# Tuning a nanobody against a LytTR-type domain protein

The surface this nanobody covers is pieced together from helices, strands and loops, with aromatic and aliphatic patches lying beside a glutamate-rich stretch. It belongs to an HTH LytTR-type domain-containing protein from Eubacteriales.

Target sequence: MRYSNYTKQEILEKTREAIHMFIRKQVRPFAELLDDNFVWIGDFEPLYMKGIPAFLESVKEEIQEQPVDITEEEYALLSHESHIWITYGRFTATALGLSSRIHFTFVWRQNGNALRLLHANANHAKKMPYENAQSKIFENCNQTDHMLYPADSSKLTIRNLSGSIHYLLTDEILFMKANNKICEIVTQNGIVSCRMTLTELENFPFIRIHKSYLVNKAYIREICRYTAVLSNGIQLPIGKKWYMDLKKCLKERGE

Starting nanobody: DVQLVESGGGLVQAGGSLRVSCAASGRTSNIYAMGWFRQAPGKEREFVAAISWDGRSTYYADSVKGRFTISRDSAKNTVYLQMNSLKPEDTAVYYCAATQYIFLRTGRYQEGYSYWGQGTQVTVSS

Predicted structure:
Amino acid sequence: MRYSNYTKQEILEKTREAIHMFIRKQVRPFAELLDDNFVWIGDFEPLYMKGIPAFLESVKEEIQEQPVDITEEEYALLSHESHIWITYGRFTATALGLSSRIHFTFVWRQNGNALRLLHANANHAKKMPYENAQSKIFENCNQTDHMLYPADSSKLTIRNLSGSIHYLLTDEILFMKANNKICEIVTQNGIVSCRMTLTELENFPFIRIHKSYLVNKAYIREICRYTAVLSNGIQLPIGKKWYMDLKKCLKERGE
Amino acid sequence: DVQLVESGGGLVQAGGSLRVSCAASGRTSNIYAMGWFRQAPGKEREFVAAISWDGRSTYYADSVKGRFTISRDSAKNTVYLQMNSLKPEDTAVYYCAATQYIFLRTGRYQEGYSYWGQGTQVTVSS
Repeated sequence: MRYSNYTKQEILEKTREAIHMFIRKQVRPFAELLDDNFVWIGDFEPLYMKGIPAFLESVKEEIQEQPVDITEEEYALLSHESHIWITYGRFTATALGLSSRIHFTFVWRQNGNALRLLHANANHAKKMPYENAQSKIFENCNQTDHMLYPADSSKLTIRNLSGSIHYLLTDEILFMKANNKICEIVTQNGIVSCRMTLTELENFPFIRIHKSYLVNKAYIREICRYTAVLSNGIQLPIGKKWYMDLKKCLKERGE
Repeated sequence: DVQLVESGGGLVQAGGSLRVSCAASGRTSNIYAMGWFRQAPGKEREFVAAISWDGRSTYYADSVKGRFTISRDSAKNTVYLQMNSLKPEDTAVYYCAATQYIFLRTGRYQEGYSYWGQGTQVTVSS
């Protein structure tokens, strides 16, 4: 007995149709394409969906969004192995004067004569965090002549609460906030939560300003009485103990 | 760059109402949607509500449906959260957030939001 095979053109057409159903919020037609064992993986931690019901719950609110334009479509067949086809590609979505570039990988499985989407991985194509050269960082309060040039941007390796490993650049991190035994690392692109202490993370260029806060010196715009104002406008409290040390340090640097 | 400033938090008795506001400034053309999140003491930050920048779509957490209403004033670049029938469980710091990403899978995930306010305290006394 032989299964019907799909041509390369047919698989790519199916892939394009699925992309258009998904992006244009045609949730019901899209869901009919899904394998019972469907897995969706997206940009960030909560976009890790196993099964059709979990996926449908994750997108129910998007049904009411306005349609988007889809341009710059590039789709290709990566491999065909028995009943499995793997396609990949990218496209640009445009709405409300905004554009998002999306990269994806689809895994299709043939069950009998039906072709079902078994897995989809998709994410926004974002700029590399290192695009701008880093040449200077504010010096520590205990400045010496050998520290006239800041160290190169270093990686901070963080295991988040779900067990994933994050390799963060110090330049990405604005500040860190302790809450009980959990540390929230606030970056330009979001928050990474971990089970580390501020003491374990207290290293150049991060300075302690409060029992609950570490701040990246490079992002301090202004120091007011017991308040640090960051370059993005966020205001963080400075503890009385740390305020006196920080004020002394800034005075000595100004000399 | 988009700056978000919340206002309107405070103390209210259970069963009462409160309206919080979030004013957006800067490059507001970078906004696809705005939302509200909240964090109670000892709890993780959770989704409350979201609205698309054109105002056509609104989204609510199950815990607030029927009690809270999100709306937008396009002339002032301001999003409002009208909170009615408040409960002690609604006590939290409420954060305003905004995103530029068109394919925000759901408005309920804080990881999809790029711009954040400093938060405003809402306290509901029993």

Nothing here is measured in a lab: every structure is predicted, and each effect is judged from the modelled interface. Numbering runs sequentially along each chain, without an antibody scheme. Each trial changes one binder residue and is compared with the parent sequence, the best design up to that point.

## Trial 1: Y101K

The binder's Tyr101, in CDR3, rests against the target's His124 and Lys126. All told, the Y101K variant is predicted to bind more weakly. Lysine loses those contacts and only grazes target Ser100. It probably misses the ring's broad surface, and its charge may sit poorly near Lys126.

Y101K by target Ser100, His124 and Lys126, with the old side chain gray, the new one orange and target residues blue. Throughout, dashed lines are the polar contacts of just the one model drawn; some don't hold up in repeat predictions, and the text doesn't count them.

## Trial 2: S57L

......

Problem:
If a line in the entries holds the string "acid", copy it.

Reply:
Amino acid sequence: MRYSNYTKQEILEKTREAIHMFIRKQVRPFAELLDDNFVWIGDFEPLYMKGIPAFLESVKEEIQEQPVDITEEEYALLSHESHIWITYGRFTATALGLSSRIHFTFVWRQNGNALRLLHANANHAKKMPYENAQSKIFENCNQTDHMLYPADSSKLTIRNLSGSIHYLLTDEILFMKANNKICEIVTQNGIVSCRMTLTELENFPFIRIHKSYLVNKAYIREICRYTAVLSNGIQLPIGKKWYMDLKKCLKERGE
Amino acid sequence: DVQLVESGGGLVQAGGSLRVSCAASGRTSNIYAMGWFRQAPGKEREFVAAISWDGRSTYYADSVKGRFTISRDSAKNTVYLQMNSLKPEDTAVYYCAATQYIFLRTGRYQEGYSYWGQGTQVTVSS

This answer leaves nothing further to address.